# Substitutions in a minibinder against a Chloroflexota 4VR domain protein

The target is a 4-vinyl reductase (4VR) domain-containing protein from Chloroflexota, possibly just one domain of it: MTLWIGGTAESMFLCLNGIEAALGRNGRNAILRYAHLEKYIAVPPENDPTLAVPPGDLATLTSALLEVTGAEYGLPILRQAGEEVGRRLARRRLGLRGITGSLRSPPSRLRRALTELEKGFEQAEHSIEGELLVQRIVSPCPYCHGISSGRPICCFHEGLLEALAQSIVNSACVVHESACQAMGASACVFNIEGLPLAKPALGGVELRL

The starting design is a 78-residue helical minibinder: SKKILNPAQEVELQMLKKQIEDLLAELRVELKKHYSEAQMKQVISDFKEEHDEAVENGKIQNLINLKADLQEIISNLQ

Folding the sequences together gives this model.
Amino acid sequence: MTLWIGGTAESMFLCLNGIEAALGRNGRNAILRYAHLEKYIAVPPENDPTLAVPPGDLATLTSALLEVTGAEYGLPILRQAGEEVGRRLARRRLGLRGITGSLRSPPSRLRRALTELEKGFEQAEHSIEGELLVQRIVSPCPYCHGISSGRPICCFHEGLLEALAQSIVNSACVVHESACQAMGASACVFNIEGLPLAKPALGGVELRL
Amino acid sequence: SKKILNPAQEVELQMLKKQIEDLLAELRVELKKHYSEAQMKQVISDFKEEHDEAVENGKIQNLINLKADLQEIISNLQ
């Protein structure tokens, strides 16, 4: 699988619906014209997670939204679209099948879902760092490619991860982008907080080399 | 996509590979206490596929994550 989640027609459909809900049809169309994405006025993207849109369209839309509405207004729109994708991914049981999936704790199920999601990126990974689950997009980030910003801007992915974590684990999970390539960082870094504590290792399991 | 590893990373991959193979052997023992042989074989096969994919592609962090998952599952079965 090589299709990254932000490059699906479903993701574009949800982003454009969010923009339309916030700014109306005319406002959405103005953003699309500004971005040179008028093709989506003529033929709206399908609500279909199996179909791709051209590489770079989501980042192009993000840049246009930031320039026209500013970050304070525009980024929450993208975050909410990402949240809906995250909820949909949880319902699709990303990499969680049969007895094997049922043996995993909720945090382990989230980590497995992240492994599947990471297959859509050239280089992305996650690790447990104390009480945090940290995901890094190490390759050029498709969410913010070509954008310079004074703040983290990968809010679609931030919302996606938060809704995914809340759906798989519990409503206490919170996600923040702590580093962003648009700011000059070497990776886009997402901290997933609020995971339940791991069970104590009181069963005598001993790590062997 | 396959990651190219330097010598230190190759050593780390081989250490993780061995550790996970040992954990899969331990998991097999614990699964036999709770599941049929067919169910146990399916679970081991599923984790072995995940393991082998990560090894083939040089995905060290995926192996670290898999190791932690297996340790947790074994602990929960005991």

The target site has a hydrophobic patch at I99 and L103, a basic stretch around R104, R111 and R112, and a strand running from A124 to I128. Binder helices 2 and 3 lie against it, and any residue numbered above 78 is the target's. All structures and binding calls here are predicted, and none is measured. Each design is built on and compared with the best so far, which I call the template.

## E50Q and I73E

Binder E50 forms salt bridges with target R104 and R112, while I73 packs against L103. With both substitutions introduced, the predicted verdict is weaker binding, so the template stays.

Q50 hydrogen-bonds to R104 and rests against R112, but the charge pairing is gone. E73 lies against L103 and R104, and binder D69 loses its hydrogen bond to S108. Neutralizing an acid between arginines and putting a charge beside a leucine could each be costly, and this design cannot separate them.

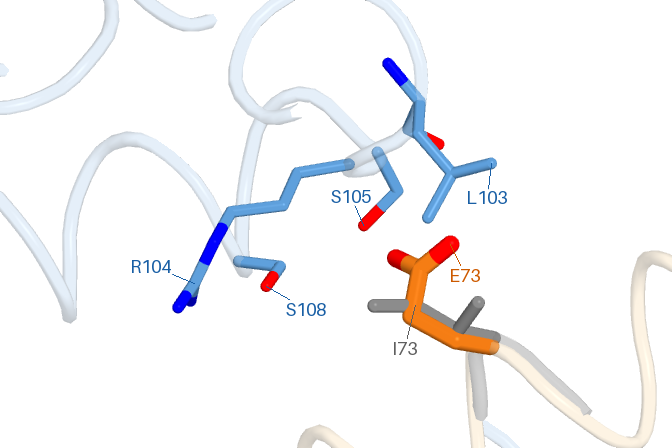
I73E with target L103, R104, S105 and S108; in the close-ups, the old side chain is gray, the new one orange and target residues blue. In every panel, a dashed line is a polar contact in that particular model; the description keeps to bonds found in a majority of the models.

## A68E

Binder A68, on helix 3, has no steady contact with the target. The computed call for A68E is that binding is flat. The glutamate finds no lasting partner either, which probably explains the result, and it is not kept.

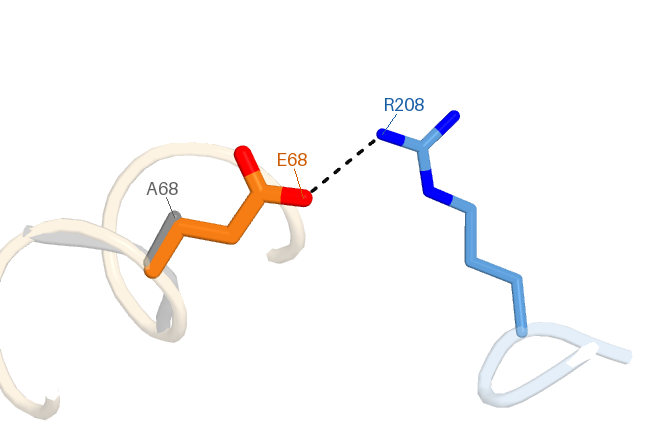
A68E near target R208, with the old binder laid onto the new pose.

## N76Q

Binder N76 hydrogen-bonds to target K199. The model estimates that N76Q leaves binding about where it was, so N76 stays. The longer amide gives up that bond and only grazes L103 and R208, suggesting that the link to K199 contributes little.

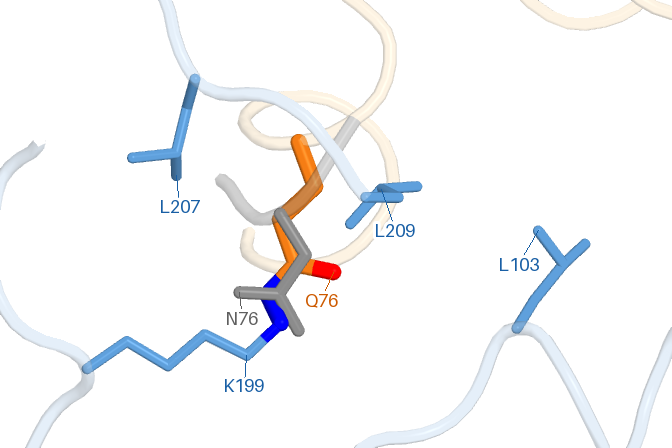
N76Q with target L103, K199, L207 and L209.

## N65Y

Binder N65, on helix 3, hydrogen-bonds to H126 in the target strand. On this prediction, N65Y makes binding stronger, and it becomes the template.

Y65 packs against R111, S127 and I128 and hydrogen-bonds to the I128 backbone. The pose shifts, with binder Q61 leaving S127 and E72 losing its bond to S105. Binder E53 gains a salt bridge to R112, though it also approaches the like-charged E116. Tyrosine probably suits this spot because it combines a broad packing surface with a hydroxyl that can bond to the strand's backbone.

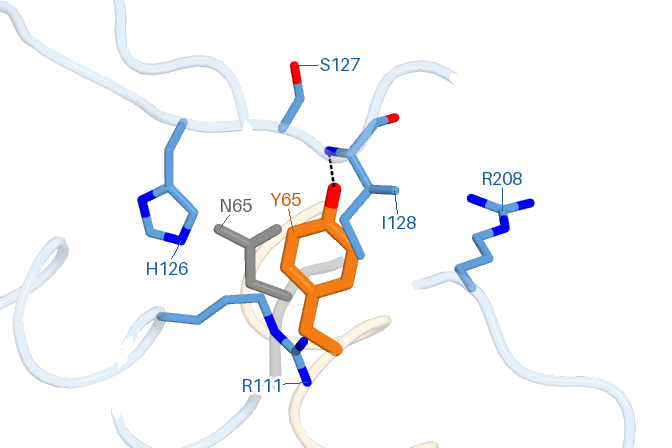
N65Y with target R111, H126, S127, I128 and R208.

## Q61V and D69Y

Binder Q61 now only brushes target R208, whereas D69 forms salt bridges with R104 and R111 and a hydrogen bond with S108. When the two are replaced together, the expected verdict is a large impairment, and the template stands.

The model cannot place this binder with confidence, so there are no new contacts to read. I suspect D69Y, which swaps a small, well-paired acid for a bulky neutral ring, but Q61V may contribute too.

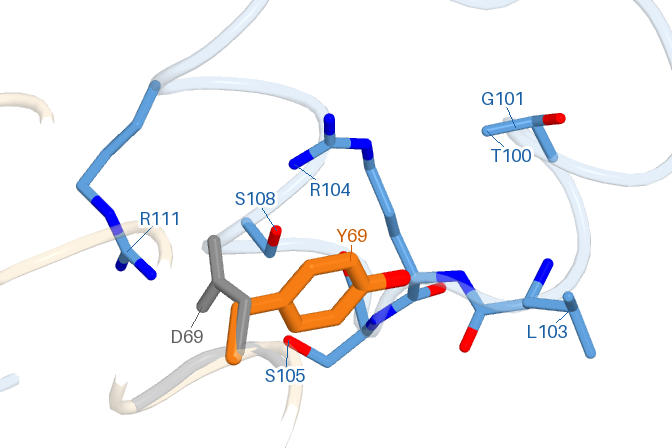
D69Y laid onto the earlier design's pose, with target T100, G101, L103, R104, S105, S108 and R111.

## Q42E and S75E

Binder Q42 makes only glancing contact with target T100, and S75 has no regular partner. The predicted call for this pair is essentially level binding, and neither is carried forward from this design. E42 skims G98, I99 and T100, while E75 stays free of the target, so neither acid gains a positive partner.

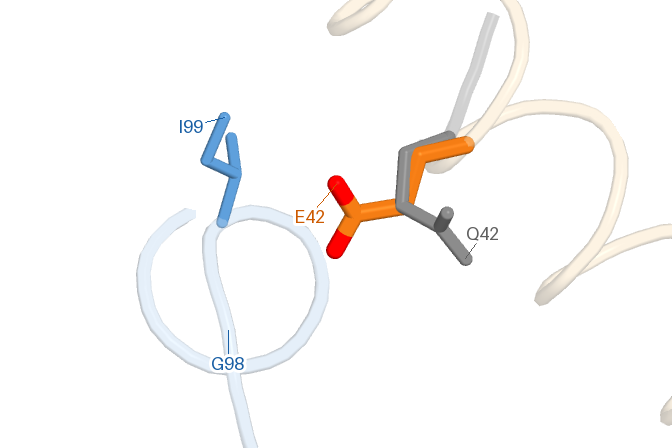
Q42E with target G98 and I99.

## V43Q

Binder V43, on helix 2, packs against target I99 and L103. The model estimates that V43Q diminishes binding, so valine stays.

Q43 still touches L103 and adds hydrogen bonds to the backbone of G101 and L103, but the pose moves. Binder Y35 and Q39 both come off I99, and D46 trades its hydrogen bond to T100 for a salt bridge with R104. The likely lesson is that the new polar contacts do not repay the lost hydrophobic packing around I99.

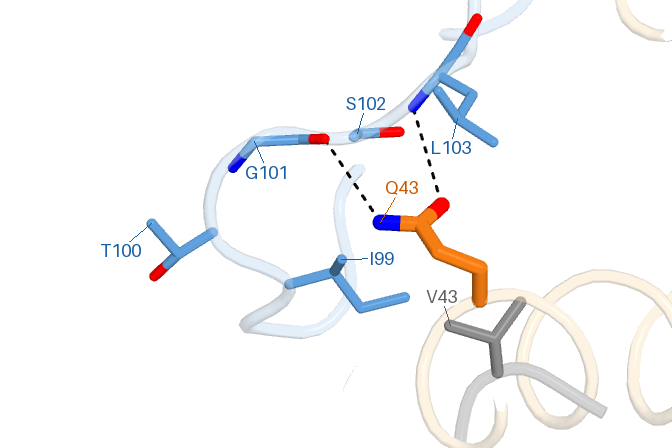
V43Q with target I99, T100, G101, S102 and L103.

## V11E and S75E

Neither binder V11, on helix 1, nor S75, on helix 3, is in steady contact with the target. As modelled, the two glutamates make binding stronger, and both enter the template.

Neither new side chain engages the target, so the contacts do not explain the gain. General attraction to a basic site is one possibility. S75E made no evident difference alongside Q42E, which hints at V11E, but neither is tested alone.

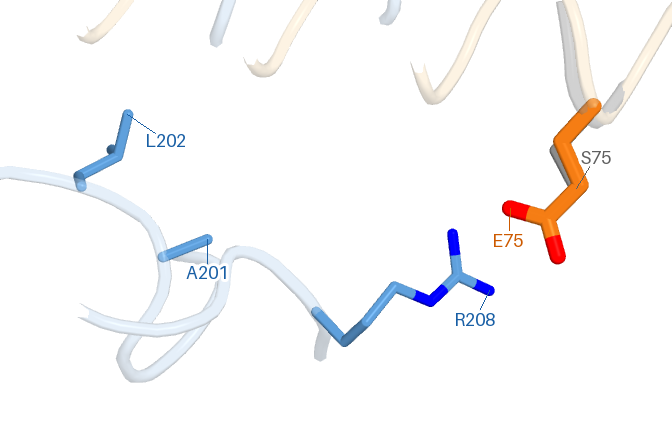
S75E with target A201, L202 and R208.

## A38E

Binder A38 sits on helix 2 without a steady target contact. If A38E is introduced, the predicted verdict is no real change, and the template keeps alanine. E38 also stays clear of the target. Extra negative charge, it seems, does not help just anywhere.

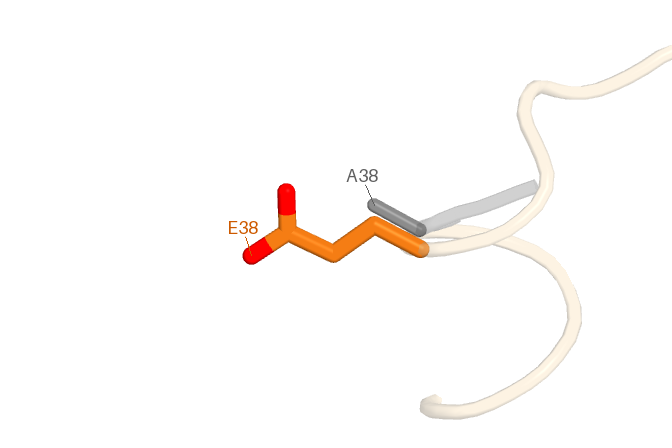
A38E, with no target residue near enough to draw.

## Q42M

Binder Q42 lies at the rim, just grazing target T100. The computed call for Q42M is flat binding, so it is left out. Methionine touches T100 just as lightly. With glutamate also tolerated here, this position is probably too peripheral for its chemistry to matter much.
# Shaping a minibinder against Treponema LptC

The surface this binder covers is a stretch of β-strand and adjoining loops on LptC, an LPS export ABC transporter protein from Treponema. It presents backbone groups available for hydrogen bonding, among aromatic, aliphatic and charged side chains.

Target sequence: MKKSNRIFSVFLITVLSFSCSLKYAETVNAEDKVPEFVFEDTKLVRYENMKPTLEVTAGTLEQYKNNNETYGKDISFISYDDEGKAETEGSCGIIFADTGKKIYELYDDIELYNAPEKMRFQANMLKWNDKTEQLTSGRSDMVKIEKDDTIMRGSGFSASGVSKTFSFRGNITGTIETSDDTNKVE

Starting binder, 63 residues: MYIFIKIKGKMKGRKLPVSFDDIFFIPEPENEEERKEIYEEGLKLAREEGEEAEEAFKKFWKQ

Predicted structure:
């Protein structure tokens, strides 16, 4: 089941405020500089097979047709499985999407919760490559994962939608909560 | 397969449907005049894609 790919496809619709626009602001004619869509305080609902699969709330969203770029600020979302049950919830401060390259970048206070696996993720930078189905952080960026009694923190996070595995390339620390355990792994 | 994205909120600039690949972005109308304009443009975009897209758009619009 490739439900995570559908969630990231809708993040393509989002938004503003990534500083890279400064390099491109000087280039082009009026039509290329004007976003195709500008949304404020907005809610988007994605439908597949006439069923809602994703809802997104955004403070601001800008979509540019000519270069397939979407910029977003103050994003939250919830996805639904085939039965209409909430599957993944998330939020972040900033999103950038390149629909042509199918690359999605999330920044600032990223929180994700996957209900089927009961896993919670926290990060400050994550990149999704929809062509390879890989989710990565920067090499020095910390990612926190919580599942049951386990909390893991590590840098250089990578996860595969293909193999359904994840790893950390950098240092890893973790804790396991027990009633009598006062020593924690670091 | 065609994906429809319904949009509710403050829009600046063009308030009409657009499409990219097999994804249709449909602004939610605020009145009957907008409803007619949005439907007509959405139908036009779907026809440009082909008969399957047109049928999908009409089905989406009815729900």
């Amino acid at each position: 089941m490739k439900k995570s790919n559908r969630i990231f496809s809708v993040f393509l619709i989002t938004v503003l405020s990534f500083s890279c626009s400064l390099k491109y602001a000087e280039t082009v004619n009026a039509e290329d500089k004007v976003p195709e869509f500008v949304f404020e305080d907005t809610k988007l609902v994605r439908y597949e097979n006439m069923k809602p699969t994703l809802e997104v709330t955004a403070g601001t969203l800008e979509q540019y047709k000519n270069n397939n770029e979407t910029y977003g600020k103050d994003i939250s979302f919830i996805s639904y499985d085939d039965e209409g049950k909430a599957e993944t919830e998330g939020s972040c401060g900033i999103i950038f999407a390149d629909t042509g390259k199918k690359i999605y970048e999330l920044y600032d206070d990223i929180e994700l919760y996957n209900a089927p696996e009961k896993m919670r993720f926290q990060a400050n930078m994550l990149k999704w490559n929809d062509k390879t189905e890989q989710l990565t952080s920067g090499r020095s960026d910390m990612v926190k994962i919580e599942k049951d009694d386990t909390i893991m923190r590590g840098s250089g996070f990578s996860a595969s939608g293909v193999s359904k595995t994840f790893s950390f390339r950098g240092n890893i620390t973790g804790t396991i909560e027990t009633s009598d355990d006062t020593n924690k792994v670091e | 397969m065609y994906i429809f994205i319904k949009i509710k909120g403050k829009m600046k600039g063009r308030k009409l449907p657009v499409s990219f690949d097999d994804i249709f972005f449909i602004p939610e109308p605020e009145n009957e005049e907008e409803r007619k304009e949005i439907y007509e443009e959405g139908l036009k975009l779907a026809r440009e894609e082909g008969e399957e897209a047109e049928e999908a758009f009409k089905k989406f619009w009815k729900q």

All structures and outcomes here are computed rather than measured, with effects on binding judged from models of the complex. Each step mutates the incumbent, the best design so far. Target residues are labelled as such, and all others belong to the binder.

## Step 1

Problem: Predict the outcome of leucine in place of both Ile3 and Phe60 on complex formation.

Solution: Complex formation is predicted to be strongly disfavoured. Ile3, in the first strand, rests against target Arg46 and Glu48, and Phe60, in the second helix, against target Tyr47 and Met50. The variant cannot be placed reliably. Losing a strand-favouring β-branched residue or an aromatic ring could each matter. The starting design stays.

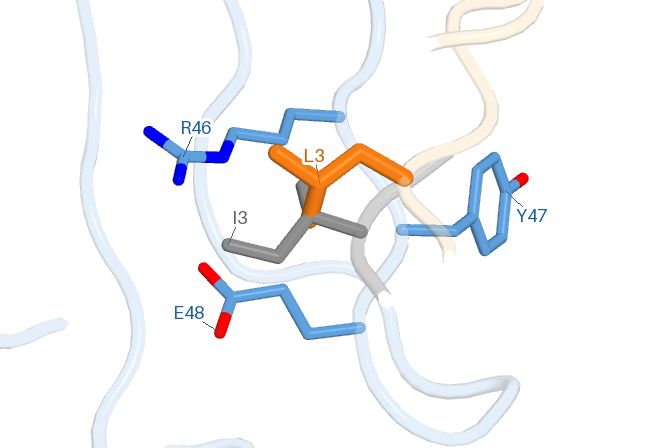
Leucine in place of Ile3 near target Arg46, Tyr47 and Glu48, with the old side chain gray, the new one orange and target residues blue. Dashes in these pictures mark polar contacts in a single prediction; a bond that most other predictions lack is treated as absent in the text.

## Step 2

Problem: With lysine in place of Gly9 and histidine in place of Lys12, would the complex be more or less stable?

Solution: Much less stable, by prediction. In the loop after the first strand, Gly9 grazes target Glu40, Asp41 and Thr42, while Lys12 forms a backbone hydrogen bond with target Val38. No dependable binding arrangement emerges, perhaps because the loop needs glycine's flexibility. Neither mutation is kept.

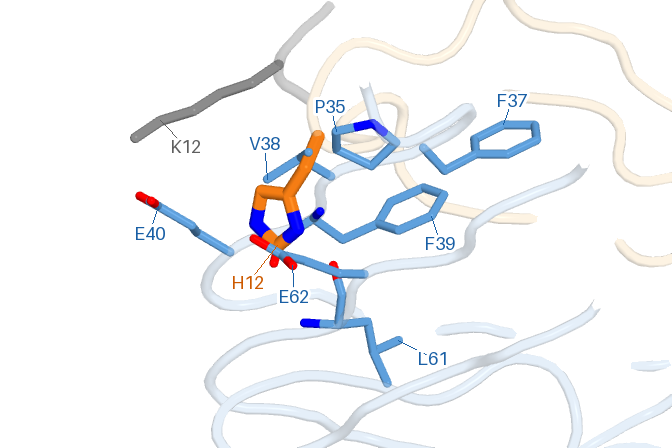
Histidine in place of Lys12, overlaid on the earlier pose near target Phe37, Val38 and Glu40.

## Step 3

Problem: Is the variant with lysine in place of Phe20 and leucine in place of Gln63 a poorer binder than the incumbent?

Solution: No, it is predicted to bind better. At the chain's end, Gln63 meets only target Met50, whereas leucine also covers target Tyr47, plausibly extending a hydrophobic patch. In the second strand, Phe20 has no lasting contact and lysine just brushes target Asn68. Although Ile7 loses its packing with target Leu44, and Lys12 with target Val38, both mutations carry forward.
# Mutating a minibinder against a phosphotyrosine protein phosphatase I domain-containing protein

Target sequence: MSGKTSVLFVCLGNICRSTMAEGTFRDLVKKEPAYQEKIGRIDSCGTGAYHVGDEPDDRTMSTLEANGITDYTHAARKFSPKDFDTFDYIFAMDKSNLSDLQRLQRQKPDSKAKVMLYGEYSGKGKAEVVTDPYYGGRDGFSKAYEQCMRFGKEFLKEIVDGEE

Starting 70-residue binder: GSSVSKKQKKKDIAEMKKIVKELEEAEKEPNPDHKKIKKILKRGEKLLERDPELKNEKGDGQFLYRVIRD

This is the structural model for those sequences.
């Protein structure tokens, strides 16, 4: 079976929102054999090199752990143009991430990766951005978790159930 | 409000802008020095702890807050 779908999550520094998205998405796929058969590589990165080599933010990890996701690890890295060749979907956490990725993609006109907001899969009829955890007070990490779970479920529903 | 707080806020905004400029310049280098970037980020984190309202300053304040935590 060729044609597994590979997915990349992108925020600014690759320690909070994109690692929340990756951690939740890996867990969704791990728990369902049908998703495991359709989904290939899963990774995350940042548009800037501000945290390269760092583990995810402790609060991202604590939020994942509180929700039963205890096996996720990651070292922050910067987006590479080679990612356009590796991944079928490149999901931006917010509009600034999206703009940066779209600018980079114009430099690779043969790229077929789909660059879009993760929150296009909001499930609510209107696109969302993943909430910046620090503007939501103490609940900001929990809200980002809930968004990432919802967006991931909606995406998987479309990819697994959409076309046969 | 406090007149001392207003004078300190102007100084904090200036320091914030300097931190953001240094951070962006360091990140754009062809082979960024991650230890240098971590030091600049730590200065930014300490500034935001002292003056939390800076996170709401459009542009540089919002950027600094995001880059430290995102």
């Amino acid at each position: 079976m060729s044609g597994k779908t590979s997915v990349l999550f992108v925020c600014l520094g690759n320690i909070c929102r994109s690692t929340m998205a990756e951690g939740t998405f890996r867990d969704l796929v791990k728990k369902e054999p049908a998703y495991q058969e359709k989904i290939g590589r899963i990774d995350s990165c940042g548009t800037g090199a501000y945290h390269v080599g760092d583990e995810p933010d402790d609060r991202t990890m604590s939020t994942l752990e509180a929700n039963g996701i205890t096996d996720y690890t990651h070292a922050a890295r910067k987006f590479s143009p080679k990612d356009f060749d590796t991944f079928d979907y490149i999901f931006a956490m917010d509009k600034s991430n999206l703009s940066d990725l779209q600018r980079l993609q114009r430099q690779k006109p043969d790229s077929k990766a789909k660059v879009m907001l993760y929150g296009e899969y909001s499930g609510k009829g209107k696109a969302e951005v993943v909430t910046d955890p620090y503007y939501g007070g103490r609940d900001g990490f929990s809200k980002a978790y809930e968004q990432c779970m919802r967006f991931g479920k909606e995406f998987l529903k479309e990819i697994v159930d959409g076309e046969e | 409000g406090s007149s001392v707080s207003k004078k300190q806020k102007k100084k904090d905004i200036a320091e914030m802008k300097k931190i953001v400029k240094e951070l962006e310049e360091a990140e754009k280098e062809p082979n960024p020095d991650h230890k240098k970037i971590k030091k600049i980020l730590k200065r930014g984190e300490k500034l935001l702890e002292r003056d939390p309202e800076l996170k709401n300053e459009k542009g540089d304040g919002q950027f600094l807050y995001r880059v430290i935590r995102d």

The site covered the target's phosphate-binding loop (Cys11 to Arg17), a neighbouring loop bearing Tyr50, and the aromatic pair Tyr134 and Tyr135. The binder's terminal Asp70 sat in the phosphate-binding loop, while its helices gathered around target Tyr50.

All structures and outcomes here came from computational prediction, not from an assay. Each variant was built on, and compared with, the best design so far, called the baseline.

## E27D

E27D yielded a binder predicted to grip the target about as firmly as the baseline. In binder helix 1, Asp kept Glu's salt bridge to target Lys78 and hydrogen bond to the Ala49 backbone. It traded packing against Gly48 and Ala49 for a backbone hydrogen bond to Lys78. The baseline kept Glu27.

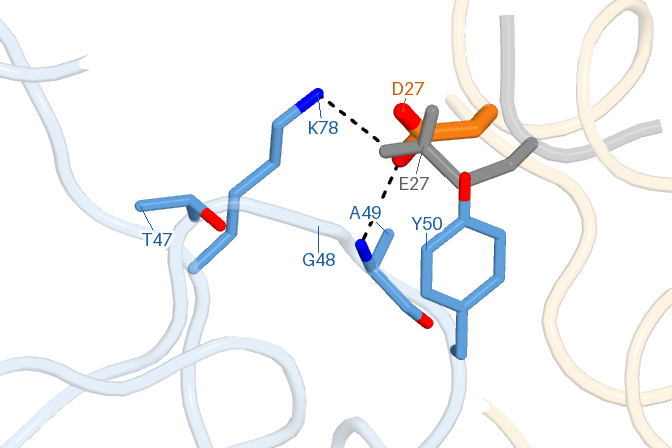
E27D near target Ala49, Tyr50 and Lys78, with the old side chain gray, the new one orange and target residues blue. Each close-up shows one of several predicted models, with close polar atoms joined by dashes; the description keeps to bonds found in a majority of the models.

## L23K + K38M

_What is expected_: For each line above that includes "LptC", copy the line.

_Exercise result_:
# Shaping a minibinder against Treponema LptC
The surface this binder covers is a stretch of β-strand and adjoining loops on LptC, an LPS export ABC transporter protein from Treponema. It presents backbone groups available for hydrogen bonding, among aromatic, aliphatic and charged side chains.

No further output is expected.